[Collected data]
------------------------------------

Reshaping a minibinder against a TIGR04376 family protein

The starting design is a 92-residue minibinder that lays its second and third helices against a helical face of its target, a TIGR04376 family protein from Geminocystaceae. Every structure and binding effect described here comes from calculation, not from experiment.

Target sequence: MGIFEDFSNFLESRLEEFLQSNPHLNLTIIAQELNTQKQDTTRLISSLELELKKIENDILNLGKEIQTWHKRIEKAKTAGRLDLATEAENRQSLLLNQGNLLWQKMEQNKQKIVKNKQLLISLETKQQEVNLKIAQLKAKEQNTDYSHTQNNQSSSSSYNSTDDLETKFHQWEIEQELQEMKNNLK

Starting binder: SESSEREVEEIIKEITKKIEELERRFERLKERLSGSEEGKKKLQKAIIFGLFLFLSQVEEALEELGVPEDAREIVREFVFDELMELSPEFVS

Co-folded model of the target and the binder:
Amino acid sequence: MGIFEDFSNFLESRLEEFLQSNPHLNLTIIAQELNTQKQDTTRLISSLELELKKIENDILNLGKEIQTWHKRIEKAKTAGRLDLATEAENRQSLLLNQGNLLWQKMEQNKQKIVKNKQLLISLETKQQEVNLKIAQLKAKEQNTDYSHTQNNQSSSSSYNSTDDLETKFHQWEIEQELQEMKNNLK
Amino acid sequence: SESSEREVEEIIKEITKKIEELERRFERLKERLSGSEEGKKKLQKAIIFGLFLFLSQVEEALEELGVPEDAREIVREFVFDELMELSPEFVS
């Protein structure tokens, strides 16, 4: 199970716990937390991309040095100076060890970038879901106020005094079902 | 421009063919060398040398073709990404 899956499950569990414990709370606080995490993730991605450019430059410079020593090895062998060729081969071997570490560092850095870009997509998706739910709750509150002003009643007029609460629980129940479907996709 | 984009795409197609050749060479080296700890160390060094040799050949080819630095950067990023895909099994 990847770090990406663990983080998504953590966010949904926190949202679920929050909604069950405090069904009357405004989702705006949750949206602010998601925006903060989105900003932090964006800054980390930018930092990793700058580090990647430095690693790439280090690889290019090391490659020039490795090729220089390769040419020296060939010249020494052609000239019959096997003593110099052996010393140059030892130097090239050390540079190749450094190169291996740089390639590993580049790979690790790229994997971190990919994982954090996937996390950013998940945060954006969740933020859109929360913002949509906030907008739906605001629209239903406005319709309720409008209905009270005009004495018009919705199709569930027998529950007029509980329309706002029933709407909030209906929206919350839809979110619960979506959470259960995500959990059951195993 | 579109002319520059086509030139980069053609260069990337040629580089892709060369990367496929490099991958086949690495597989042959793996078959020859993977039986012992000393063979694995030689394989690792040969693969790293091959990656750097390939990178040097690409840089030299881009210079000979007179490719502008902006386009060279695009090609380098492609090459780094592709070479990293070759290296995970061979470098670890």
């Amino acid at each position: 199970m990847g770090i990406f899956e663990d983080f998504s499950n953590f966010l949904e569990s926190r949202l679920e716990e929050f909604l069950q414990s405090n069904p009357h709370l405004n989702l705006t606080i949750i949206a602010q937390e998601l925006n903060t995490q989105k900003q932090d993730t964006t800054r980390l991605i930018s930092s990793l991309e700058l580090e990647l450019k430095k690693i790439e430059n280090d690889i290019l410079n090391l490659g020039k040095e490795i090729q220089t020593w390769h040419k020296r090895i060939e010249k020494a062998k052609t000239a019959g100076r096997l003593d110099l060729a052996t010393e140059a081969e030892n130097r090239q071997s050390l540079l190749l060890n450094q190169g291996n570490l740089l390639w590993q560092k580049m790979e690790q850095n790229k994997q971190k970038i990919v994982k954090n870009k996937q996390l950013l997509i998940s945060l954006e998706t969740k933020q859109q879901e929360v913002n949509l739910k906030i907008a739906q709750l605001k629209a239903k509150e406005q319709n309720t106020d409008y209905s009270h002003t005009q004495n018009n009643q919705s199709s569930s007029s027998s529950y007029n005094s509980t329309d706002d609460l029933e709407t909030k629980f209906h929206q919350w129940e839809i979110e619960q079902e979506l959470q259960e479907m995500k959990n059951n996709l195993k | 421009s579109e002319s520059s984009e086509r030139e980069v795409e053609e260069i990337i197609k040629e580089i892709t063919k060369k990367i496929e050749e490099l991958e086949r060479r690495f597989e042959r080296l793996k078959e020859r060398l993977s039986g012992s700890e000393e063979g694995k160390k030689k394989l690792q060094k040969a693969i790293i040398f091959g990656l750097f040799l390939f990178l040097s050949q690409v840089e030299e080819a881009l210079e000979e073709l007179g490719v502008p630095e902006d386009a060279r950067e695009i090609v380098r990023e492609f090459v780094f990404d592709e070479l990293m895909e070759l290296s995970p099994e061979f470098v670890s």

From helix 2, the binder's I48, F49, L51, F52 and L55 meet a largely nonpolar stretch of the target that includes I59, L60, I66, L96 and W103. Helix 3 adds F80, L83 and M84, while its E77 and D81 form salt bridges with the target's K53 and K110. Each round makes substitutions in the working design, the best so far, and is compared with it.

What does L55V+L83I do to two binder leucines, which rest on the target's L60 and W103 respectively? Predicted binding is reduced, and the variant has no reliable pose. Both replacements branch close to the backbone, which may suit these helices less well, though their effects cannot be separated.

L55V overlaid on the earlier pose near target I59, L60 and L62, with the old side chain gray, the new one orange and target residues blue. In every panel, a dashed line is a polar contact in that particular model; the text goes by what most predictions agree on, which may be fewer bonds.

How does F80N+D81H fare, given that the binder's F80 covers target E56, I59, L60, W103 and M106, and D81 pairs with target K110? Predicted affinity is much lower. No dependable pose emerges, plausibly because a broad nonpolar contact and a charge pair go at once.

------------------------------------

### REQUIRED ACTION
From the entries, report each line that includes the word "helices".

### YOUR RESPONSE
The starting design is a 92-residue minibinder that lays its second and third helices against a helical face of its target, a TIGR04376 family protein from Geminocystaceae. Every structure and binding effect described here comes from calculation, not from experiment.
What does L55V+L83I do to two binder leucines, which rest on the target's L60 and W103 respectively? Predicted binding is reduced, and the variant has no reliable pose. Both replacements branch close to the backbone, which may suit these helices less well, though their effects cannot be separated.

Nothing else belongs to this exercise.